When evaluating the involvement in GF mice of impaired enteroendocrine signaling mediated by cholecystokinin (CCK) and secretin (SCT)—hormones produced by epithelial cells in the small intestine and released upon feeding—the researchers showed that impaired CCK signaling may be partly responsible for GF resistance to diet-induced obesity. While GF mice had elevated circulating CCK levels, the defect in CCK signaling was due to a reduced expression of the cholecystokinin A receptor (CCkar) in the pancreas, as opposed to changes in the amount of the CCK protein produced.
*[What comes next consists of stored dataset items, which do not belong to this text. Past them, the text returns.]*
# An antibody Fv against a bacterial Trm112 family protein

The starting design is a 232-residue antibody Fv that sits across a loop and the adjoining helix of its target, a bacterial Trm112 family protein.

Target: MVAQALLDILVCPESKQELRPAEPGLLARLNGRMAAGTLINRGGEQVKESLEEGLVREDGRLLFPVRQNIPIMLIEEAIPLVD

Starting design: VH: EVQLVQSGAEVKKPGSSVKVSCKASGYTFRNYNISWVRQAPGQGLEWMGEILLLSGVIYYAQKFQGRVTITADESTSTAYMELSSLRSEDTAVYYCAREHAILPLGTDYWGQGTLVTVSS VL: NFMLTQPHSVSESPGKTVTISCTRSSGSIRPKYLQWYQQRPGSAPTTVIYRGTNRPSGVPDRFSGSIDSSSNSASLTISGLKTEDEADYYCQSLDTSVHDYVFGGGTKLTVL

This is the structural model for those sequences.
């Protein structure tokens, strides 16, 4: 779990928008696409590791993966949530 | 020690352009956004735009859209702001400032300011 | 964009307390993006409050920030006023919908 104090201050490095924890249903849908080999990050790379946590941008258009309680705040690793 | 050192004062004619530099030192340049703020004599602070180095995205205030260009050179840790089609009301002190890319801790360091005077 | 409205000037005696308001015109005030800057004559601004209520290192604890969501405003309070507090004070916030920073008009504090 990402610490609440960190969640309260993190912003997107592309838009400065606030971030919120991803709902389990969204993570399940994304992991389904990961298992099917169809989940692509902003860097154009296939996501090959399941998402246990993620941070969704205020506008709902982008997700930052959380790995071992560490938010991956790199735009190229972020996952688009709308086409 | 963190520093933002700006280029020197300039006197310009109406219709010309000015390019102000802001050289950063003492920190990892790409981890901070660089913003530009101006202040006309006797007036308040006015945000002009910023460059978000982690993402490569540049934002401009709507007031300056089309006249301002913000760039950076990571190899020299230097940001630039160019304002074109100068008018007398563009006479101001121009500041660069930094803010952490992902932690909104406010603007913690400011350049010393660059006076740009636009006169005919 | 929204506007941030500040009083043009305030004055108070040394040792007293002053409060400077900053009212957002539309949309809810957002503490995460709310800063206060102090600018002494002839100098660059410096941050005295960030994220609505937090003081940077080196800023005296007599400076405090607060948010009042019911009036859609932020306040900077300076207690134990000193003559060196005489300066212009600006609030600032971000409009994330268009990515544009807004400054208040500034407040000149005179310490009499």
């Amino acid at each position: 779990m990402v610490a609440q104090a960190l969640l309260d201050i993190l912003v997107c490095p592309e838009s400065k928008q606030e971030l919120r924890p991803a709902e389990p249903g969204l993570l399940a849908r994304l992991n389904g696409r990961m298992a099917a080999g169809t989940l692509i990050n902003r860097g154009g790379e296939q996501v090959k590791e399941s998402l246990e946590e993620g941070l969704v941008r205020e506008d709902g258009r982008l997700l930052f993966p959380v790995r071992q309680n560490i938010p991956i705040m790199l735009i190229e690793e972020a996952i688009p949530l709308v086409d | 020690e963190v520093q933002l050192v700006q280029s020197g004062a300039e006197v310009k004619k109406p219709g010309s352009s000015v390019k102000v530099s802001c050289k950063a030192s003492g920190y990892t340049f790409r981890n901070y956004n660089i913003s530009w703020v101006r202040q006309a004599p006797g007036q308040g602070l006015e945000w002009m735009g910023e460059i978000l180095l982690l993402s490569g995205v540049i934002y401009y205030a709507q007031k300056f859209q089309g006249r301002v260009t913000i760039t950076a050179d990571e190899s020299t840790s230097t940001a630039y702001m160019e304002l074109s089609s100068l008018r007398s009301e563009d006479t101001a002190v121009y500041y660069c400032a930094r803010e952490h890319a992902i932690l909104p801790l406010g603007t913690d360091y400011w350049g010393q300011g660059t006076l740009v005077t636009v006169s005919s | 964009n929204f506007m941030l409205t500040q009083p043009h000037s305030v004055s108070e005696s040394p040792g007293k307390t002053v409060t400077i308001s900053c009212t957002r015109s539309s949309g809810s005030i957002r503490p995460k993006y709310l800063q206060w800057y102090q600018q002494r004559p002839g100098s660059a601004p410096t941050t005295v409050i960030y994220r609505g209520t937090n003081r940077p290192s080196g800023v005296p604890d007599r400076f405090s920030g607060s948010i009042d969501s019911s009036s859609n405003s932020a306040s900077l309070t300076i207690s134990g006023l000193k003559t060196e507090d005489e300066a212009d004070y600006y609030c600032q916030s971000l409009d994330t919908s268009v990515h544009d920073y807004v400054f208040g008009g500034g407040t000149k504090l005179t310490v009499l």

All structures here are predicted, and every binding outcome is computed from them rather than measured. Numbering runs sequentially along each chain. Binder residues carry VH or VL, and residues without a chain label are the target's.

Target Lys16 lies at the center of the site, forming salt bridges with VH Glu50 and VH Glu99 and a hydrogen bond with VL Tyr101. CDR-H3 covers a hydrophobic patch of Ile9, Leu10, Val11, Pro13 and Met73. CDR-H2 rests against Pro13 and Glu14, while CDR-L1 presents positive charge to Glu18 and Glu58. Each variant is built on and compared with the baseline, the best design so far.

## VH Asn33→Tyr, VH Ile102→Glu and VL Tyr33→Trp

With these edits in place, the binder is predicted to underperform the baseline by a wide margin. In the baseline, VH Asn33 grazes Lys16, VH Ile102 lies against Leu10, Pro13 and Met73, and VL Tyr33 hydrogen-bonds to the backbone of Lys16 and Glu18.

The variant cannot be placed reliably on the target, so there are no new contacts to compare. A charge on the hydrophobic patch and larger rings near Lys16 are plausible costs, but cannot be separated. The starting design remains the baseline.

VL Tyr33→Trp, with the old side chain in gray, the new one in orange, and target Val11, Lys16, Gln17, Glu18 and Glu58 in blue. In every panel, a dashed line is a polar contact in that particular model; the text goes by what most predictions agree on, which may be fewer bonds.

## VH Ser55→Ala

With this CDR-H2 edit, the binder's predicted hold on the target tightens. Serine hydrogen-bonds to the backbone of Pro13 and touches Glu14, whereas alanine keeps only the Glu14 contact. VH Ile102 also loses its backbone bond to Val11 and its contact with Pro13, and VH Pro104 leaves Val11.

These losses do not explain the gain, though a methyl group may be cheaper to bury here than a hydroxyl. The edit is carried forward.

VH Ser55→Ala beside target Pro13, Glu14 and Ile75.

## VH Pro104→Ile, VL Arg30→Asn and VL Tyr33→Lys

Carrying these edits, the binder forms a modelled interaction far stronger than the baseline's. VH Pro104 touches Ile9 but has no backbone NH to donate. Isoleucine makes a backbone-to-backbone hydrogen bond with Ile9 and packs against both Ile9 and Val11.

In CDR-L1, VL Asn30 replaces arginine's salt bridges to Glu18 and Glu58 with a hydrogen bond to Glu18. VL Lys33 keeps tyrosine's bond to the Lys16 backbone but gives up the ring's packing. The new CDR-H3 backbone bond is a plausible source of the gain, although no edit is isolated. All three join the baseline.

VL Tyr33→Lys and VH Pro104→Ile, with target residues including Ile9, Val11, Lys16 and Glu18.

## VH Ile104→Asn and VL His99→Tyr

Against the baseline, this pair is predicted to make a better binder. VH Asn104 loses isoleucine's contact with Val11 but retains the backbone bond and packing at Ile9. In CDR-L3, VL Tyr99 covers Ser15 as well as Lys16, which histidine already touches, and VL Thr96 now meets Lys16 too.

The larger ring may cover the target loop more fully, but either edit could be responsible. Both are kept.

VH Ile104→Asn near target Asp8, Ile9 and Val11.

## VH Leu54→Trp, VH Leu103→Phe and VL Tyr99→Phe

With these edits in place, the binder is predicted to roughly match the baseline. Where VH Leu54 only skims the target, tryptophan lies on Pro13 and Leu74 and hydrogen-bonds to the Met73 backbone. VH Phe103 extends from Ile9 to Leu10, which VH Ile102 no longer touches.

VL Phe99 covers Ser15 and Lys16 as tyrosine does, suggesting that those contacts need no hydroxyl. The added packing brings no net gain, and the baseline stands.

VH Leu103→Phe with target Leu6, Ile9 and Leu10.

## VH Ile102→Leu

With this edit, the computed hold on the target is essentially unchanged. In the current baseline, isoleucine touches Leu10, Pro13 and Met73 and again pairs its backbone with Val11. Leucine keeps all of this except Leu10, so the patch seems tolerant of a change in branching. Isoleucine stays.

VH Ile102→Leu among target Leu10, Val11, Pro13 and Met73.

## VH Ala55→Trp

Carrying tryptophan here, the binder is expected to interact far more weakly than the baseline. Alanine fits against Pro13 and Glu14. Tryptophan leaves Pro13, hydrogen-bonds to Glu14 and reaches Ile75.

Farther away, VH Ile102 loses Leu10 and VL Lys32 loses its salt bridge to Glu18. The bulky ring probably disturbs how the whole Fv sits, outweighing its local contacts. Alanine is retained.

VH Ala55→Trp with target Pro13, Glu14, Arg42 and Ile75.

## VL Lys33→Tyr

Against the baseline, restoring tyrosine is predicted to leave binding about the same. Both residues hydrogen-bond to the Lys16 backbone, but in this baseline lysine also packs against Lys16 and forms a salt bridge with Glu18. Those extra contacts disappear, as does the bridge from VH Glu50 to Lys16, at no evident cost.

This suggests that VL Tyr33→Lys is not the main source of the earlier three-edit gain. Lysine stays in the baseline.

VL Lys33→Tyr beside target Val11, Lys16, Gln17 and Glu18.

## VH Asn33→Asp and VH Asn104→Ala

In addition to altered lipid digestion, GF mice also showed reduced brush border membrane transport of free oleic acid. It was also shown that another alternative mechanism for GF mice’s resistance to HF diet-induced obesity was the upregulation of genes involved in fat oxidation, such as Cd36 and Ppara, in the jejunum but not in the duodenum. This would prevent absorbed fats being incorporated into chylomicrons and being delivered to the periphery, compared with SPF mice. Taken together, these data show that GF mice became resistant to diet-induced obesity due to impaired fat digestion and absorption, along with increased fat oxidation in the gut.
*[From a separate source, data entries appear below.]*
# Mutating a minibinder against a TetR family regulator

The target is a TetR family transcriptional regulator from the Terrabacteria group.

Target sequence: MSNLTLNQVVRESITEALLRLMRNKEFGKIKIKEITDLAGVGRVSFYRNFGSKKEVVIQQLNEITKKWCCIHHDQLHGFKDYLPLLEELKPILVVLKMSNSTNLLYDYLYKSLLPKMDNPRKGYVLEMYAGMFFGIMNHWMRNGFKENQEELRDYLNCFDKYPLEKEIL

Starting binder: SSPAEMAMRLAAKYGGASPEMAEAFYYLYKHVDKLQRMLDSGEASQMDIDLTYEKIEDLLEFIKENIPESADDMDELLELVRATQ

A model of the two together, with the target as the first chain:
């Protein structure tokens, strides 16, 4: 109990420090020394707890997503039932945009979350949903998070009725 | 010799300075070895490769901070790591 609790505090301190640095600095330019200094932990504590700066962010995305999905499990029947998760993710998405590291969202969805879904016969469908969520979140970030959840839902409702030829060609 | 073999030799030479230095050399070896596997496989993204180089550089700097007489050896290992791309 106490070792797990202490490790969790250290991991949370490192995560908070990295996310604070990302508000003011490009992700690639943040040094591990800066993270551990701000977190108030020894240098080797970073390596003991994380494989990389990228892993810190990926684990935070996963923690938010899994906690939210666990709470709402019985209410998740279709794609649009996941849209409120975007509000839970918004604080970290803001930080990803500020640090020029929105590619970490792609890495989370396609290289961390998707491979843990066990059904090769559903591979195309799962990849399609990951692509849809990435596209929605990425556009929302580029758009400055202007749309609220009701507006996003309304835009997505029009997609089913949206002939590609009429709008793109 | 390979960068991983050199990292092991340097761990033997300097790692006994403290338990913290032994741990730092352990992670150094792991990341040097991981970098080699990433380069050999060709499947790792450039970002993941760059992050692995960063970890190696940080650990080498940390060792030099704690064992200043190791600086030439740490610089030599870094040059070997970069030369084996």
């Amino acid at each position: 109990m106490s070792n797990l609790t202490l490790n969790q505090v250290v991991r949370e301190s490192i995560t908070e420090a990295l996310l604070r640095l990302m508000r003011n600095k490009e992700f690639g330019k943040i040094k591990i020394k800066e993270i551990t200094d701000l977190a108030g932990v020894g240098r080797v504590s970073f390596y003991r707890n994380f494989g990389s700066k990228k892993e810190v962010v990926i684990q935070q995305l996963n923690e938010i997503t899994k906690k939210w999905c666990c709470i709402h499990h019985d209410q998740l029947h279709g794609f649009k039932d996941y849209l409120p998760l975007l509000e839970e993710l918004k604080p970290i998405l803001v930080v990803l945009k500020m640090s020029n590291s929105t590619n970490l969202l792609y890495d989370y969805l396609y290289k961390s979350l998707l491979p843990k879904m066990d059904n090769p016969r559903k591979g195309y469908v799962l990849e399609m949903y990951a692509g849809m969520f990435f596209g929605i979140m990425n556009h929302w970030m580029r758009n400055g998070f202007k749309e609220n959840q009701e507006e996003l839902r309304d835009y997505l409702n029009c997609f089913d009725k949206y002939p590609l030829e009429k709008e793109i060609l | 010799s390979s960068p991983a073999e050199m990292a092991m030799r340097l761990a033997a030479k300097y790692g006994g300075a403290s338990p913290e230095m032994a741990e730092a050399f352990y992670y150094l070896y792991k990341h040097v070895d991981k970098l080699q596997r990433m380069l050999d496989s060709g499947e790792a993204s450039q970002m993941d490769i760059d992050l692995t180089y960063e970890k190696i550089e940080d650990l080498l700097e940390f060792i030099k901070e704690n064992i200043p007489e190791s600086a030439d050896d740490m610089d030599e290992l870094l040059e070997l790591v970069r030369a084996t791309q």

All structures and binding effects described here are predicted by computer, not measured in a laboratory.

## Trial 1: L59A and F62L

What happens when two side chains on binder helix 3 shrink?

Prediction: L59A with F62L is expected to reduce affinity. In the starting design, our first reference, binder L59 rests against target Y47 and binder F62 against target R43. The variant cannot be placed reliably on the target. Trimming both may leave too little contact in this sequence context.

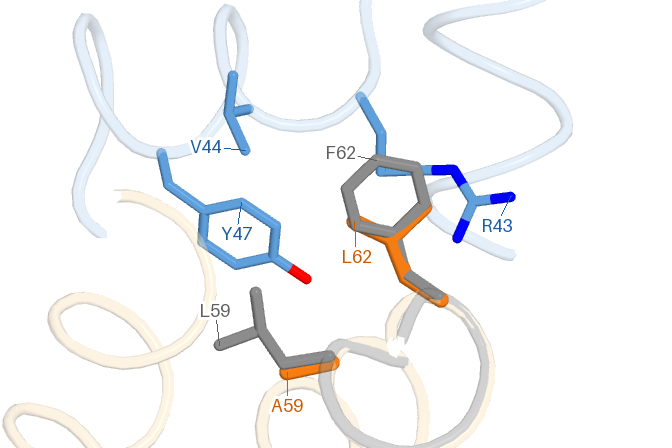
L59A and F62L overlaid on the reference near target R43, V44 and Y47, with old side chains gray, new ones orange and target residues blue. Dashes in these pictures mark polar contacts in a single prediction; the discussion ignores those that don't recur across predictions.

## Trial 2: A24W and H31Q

To better elucidate mechanisms involved in diet-microbiota interactions, the researchers then investigated the role of HF diet-induced gut microbes in lipid absorption. In SPF mice, a HF diet increased the relative abundance of the Clostridiaceae family compared with a low-fat (LF) diet and the decreased abundance of the Bifidobacteriaceae and Bacteroidaceae families, which differed along the length of the small intestine. Besides this, GF mice conventionalized with HF diet-induced jejunal microbiota exhibited increased lipid absorption to the same degree, regardless of whether they were maintained on LF or HF diets for 4 weeks. Both groups that received HF microbes showed increased lipid absorption compared with mice receiving LF microbes.

To explore whether specific strains of bacteria can affect lipid absorption pathways, the reference strain Clostridium bifermentans‘s capacity to affect lipid absorption was assessed both in vitro and in vivo. In vitro studies found that under LF conditions, C. bifermentans increased oleic acid uptake and the expression of esterification enzyme diacylglycerol O-acyltransferase (Dgat2), which is an enzyme involved in lipid triglyceride synthesis and storage, possibly through bacterium-derived molecules or bioactive compounds. Conditioned media from C. bifermentans also increased Dgat2 messenger ribonucleic acid levels in the jejunum of LF-fed mice in vivo.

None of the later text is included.